The only analog I can come up with for why the acquisition of Yahoo would make sense comes from the cable and telephony industries. It's basically 'number of homes passed.' Or another way of putting it, they're acquiring subscribers. And I'm sure the thought is, the more subscribers, the more eyes for advertisers. Thus far, Yahoo has been far less intrusive in its web-mail advertising than Google, but with the boys in Redmond in charge, I'm sure that would change. And that just might add up to a lot more ad revenue.
Or it could just be another case of 'Daddy I want a new toy to play with.' Never mind that the last bunch of toys that daddy bought baby were broken into a million worthless pieces.
The benefits for a Microsoft acquistion would obviously be Yahoo Search. This is the crown jewel of Yahoo! and outside some recognizable branding the rest of the company is ho-hum. Microsoft also sees value in the human resources that come with ownership, there still is a world of talent there. Finally, Steve Balmar has set Microsoft's sites on going head to head with Google, and dissecting the corps of Yahoo increases their credibility in search, at the very least.

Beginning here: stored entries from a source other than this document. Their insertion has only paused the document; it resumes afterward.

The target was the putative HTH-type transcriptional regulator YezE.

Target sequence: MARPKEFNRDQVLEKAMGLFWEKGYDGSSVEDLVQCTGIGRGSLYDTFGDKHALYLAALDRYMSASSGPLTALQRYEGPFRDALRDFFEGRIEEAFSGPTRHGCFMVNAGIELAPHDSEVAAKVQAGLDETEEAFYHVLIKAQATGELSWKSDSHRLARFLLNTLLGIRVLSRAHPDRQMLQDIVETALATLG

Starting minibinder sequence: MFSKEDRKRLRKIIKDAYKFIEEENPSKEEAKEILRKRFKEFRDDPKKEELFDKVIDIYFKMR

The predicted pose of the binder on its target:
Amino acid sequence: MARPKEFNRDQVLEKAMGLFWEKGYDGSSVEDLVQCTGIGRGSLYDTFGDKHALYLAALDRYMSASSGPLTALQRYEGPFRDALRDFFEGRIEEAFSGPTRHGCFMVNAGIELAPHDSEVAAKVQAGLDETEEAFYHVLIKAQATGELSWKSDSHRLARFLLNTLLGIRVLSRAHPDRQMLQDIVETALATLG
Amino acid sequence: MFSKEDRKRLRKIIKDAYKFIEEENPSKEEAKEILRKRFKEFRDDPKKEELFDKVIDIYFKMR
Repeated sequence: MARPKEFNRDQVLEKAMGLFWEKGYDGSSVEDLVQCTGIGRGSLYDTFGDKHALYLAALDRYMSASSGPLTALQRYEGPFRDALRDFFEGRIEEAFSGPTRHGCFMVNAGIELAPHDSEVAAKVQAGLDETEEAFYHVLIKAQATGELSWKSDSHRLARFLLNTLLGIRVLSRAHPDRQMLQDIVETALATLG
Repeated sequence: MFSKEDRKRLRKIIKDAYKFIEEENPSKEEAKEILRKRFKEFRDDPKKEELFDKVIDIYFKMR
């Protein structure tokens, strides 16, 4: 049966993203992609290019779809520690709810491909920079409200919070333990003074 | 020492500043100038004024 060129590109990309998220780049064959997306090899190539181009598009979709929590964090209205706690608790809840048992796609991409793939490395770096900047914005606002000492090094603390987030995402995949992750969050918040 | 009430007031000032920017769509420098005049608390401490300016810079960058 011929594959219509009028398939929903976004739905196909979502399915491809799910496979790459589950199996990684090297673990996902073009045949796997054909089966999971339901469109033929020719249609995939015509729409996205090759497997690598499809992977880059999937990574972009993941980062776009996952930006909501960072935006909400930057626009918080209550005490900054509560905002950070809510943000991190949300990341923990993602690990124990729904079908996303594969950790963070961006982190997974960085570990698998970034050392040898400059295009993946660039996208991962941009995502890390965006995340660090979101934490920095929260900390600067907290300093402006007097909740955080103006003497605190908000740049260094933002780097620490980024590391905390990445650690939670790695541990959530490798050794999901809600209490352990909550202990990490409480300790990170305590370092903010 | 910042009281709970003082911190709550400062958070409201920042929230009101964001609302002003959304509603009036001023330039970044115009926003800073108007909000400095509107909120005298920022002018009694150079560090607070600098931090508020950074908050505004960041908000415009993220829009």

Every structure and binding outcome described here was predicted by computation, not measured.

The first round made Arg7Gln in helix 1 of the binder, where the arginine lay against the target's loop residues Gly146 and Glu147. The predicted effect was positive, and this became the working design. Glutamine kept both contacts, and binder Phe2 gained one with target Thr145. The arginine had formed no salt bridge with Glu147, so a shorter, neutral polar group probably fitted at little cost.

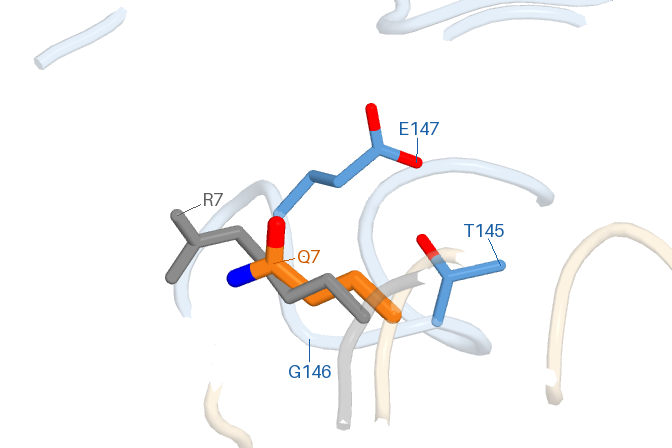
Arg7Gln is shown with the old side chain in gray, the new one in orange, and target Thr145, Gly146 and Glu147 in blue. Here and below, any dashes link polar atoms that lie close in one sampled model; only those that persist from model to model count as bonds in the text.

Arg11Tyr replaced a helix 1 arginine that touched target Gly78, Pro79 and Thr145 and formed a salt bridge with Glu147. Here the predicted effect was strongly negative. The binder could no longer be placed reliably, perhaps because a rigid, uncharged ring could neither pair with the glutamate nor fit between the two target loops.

The cost side of the equation falls completely on the acquirer. Yahoo is cash poor, talent rich and as of today it's only redeaming quality is that its in play. The management and Board of Directors is second only to Citi Corp. as being the biggest disaster this side of Catrina. Yahoo is clearly worth more when selling off the profitable pieces than buying the whole company.
Fianally, What is Yahoo! worth? $11.32 a share, until the next quote.